How to catch actions with default shortcuts



  • Hello,

    In my QTextEdit editor application I have defined a 'cut' action with a ctrl+x shortcut.
    The problem is that although the shortcut works, it seems to be bypassing the slot defined in my application.
    When I select the action from the menu or the toolbar button, the debugger will break in the slot function it is connected to.
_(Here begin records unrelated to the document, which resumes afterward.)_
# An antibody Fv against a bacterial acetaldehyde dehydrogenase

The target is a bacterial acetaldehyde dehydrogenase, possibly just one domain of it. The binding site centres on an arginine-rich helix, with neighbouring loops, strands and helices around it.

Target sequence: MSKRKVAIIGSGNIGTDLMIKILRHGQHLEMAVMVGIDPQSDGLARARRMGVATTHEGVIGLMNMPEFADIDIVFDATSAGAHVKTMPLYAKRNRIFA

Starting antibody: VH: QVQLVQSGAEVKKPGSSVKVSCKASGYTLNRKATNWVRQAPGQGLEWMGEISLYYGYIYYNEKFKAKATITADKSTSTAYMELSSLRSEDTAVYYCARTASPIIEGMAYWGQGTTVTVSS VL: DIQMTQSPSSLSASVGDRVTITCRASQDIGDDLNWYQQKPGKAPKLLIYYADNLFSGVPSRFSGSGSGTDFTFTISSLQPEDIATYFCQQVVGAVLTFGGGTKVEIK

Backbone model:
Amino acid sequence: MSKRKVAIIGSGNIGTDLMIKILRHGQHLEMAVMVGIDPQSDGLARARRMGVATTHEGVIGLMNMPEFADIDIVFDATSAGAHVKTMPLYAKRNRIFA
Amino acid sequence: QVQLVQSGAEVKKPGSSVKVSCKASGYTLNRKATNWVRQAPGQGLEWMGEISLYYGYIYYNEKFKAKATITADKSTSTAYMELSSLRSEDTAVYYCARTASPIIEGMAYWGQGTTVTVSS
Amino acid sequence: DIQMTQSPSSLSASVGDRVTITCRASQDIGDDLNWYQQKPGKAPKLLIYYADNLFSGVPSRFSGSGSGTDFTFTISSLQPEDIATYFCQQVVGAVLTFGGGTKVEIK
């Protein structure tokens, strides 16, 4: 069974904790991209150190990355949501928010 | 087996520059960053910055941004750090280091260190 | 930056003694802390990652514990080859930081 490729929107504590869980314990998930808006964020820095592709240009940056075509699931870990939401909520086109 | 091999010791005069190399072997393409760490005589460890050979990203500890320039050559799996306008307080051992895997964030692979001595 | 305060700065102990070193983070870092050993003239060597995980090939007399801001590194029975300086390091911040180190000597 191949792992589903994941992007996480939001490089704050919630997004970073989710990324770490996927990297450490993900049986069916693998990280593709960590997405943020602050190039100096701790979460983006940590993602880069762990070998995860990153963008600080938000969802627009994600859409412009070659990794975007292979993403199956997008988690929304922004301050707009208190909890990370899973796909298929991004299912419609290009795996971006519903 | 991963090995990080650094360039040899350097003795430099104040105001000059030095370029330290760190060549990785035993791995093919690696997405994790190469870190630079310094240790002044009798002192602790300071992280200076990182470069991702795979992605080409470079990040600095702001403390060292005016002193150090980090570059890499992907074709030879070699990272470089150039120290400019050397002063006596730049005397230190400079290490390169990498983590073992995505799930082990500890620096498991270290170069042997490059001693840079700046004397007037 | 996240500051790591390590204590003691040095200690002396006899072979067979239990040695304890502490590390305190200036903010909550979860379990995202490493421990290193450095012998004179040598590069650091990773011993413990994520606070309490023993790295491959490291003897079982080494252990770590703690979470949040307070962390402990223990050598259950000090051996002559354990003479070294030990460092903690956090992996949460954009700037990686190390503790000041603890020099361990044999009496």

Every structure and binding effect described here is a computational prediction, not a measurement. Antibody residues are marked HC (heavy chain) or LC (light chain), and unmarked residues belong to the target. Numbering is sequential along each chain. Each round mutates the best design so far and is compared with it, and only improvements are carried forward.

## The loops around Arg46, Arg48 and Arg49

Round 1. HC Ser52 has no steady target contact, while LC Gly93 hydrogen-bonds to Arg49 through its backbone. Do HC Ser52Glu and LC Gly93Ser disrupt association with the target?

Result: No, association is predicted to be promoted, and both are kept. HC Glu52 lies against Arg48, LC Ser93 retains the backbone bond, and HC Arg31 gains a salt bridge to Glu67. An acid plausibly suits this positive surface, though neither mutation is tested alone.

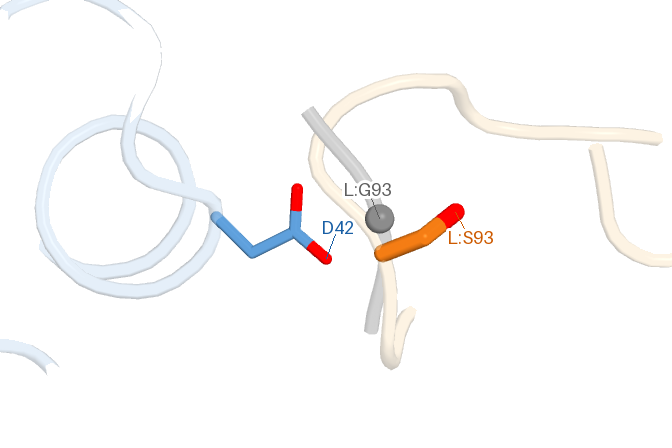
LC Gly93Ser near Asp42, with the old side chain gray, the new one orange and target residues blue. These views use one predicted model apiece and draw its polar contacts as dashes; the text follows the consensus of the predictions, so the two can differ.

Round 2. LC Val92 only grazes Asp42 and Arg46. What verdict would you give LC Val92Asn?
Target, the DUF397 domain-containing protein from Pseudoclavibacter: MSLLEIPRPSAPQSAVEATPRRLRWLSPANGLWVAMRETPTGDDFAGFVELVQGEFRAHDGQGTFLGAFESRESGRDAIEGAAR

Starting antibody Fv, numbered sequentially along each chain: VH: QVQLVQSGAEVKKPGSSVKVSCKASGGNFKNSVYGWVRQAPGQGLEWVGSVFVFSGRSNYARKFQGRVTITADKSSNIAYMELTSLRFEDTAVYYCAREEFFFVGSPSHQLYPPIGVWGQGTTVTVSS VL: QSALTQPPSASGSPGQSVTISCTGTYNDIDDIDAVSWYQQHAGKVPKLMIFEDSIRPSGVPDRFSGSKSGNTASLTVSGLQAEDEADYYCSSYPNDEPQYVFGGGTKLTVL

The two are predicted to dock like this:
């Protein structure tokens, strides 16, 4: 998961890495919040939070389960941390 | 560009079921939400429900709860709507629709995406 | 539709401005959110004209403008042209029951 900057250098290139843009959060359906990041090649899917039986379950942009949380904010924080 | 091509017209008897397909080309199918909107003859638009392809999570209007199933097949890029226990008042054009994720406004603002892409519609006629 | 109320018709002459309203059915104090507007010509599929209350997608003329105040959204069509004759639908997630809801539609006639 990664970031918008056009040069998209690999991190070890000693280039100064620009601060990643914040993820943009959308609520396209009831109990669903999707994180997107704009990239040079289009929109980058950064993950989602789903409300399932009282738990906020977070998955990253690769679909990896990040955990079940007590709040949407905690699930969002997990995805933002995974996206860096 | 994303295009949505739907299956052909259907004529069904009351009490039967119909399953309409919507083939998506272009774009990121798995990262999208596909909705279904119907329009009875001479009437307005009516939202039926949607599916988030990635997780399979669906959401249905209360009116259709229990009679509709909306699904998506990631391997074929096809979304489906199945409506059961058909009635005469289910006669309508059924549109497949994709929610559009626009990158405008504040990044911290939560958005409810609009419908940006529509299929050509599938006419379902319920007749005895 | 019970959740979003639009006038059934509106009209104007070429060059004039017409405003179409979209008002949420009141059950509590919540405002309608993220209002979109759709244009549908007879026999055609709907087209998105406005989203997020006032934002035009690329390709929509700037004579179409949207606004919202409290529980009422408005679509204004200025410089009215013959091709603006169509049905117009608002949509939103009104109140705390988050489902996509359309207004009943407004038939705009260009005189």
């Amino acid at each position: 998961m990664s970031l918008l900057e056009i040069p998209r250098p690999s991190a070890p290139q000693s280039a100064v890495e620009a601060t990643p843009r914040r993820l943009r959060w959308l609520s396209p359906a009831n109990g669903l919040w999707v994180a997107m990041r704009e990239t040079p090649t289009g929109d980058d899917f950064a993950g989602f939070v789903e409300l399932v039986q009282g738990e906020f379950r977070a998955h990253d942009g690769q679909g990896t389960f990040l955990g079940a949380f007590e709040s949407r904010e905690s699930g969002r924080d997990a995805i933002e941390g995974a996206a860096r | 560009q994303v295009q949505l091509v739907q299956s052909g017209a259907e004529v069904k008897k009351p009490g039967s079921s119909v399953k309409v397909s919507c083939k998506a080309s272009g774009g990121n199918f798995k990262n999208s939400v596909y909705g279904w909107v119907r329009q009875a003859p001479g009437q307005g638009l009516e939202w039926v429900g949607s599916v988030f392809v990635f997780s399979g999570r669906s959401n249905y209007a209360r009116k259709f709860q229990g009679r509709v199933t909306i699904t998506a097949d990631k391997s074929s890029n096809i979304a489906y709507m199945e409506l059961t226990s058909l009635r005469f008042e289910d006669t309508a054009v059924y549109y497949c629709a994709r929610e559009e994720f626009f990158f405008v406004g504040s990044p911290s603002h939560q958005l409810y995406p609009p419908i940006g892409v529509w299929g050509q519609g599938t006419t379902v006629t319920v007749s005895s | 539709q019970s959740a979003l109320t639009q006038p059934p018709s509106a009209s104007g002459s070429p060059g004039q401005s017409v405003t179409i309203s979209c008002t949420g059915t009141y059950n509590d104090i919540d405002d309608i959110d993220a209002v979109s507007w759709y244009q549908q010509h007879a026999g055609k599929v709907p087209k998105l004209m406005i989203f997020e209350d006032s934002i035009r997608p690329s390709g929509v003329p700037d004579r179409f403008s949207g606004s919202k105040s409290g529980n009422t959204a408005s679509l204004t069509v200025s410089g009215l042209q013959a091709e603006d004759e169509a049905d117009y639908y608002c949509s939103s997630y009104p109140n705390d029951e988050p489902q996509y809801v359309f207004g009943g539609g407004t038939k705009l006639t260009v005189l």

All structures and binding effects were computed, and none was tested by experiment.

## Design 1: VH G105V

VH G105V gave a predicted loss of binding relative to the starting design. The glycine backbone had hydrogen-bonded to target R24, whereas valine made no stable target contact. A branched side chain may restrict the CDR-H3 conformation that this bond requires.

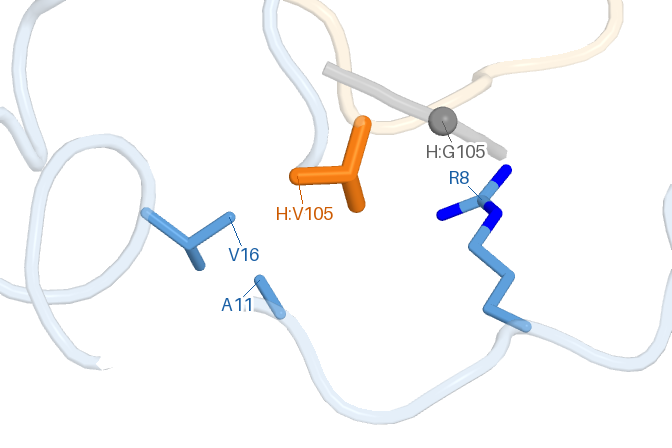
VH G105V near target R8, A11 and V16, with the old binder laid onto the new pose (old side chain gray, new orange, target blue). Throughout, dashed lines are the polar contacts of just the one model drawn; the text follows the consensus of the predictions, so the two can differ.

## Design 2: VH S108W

When I press ctrl+x, text is cut from the editor to the clip board, but the debugger does not break.
    If I redefine the shortcut to , say, ctrl+b, the debugger will break, so I assume the code is correct.
    It seems that ctrl+x is a special case which bypasses the action but operates directly on the QTextedit object.
    How can I force ctrl+x to trigger the cut action?

    Best regards,

    PAul



  • Ctrl-X (or better the key sequence behind QKeySequence::Cut) is handled directly in the the key event handler of the text edit. You can intercept it by installing an "eventFilter":http://doc.qt.nokia.com/4.7/qobject.html#eventFilter. The sample code in the link happens by chance to show you this case with a similar key :)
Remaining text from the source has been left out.